EXERCISE INSTRUCTIONS: Retype each line below without a single alteration.

(Dataset entries)

= Beginning of Section =

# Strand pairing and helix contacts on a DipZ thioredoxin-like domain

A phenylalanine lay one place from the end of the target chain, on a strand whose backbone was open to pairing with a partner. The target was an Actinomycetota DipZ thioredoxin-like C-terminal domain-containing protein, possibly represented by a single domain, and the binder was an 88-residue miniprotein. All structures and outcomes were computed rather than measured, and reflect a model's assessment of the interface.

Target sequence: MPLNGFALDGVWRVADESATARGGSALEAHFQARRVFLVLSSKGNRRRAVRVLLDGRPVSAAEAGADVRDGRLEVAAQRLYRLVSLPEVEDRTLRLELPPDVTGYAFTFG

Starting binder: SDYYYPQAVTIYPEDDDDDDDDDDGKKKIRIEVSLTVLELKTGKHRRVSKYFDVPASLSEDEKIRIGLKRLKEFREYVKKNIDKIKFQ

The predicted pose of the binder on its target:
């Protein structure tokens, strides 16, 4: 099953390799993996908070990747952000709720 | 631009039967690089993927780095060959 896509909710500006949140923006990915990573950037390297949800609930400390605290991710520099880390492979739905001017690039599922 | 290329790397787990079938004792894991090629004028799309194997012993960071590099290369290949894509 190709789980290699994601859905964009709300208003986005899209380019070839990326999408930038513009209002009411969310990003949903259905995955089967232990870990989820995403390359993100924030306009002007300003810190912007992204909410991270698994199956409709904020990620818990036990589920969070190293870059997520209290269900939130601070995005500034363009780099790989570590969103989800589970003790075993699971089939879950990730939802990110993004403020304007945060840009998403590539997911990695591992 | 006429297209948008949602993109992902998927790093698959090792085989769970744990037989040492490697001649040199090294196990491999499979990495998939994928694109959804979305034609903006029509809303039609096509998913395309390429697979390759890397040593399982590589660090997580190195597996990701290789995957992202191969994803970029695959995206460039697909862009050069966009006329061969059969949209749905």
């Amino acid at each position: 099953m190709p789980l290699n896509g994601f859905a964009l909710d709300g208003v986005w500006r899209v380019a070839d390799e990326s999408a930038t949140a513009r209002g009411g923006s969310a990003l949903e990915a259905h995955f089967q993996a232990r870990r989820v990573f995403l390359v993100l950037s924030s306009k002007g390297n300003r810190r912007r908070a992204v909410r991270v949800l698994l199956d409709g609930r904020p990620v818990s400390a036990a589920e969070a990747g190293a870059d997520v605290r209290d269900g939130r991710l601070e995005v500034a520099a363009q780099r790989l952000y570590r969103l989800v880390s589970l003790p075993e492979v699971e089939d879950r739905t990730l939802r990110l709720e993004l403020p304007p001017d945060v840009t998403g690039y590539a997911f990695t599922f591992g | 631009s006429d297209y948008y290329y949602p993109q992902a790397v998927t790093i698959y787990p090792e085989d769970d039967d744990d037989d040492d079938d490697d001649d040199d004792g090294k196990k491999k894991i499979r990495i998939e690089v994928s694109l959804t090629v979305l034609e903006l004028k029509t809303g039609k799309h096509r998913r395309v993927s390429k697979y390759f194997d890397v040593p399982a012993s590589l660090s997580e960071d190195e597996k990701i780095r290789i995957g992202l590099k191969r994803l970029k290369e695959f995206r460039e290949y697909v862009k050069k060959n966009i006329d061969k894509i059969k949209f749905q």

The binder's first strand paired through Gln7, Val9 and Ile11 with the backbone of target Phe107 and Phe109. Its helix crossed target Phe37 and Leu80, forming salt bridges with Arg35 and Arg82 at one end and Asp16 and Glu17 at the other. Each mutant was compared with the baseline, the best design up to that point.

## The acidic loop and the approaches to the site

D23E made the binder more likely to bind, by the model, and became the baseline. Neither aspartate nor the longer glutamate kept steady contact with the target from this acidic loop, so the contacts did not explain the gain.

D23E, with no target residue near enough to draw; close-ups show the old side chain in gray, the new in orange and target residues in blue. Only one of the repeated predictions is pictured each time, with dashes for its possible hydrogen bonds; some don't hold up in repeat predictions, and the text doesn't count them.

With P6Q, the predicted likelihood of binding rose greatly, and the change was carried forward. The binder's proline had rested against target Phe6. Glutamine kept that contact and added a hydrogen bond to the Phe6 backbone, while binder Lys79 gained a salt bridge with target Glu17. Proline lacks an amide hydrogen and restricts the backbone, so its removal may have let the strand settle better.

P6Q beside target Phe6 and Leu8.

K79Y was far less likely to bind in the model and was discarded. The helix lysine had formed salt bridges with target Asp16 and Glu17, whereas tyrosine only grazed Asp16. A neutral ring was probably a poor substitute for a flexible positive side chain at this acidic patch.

= End of Section =

ANSWER AREA:
# Strand pairing and helix contacts on a DipZ thioredoxin-like domain

A phenylalanine lay one place from the end of the target chain, on a strand whose backbone was open to pairing with a partner. The target was an Actinomycetota DipZ thioredoxin-like C-terminal domain-containing protein, possibly represented by a single domain, and the binder was an 88-residue miniprotein. All structures and outcomes were computed rather than measured, and reflect a model's assessment of the interface.

Target sequence: MPLNGFALDGVWRVADESATARGGSALEAHFQARRVFLVLSSKGNRRRAVRVLLDGRPVSAAEAGADVRDGRLEVAAQRLYRLVSLPEVEDRTLRLELPPDVTGYAFTFG

Starting binder: SDYYYPQAVTIYPEDDDDDDDDDDGKKKIRIEVSLTVLELKTGKHRRVSKYFDVPASLSEDEKIRIGLKRLKEFREYVKKNIDKIKFQ

The predicted pose of the binder on its target:
């Protein structure tokens, strides 16, 4: 099953390799993996908070990747952000709720 | 631009039967690089993927780095060959 896509909710500006949140923006990915990573950037390297949800609930400390605290991710520099880390492979739905001017690039599922 | 290329790397787990079938004792894991090629004028799309194997012993960071590099290369290949894509 190709789980290699994601859905964009709300208003986005899209380019070839990326999408930038513009209002009411969310990003949903259905995955089967232990870990989820995403390359993100924030306009002007300003810190912007992204909410991270698994199956409709904020990620818990036990589920969070190293870059997520209290269900939130601070995005500034363009780099790989570590969103989800589970003790075993699971089939879950990730939802990110993004403020304007945060840009998403590539997911990695591992 | 006429297209948008949602993109992902998927790093698959090792085989769970744990037989040492490697001649040199090294196990491999499979990495998939994928694109959804979305034609903006029509809303039609096509998913395309390429697979390759890397040593399982590589660090997580190195597996990701290789995957992202191969994803970029695959995206460039697909862009050069966009006329061969059969949209749905």
């Amino acid at each position: 099953m190709p789980l290699n896509g994601f859905a964009l909710d709300g208003v986005w500006r899209v380019a070839d390799e990326s999408a930038t949140a513009r209002g009411g923006s969310a990003l949903e990915a259905h995955f089967q993996a232990r870990r989820v990573f995403l390359v993100l950037s924030s306009k002007g390297n300003r810190r912007r908070a992204v909410r991270v949800l698994l199956d409709g609930r904020p990620v818990s400390a036990a589920e969070a990747g190293a870059d997520v605290r209290d269900g939130r991710l601070e995005v500034a520099a363009q780099r790989l952000y570590r969103l989800v880390s589970l003790p075993e492979v699971e089939d879950r739905t990730l939802r990110l709720e993004l403020p304007p001017d945060v840009t998403g690039y590539a997911f990695t599922f591992g | 631009s006429d297209y948008y290329y949602p993109q992902a790397v998927t790093i698959y787990p090792e085989d769970d039967d744990d037989d040492d079938d490697d001649d040199d004792g090294k196990k491999k894991i499979r990495i998939e690089v994928s694109l959804t090629v979305l034609e903006l004028k029509t809303g039609k799309h096509r998913r395309v993927s390429k697979y390759f194997d890397v040593p399982a012993s590589l660090s997580e960071d190195e597996k990701i780095r290789i995957g992202l590099k191969r994803l970029k290369e695959f995206r460039e290949y697909v862009k050069k060959n966009i006329d061969k894509i059969k949209f749905q």

The binder's first strand paired through Gln7, Val9 and Ile11 with the backbone of target Phe107 and Phe109. Its helix crossed target Phe37 and Leu80, forming salt bridges with Arg35 and Arg82 at one end and Asp16 and Glu17 at the other. Each mutant was compared with the baseline, the best design up to that point.

## The acidic loop and the approaches to the site

D23E made the binder more likely to bind, by the model, and became the baseline. Neither aspartate nor the longer glutamate kept steady contact with the target from this acidic loop, so the contacts did not explain the gain.

D23E, with no target residue near enough to draw; close-ups show the old side chain in gray, the new in orange and target residues in blue. Only one of the repeated predictions is pictured each time, with dashes for its possible hydrogen bonds; some don't hold up in repeat predictions, and the text doesn't count them.

With P6Q, the predicted likelihood of binding rose greatly, and the change was carried forward. The binder's proline had rested against target Phe6. Glutamine kept that contact and added a hydrogen bond to the Phe6 backbone, while binder Lys79 gained a salt bridge with target Glu17. Proline lacks an amide hydrogen and restricts the backbone, so its removal may have let the strand settle better.

P6Q beside target Phe6 and Leu8.

K79Y was far less likely to bind in the model and was discarded. The helix lysine had formed salt bridges with target Asp16 and Glu17, whereas tyrosine only grazed Asp16. A neutral ring was probably a poor substitute for a flexible positive side chain at this acidic patch.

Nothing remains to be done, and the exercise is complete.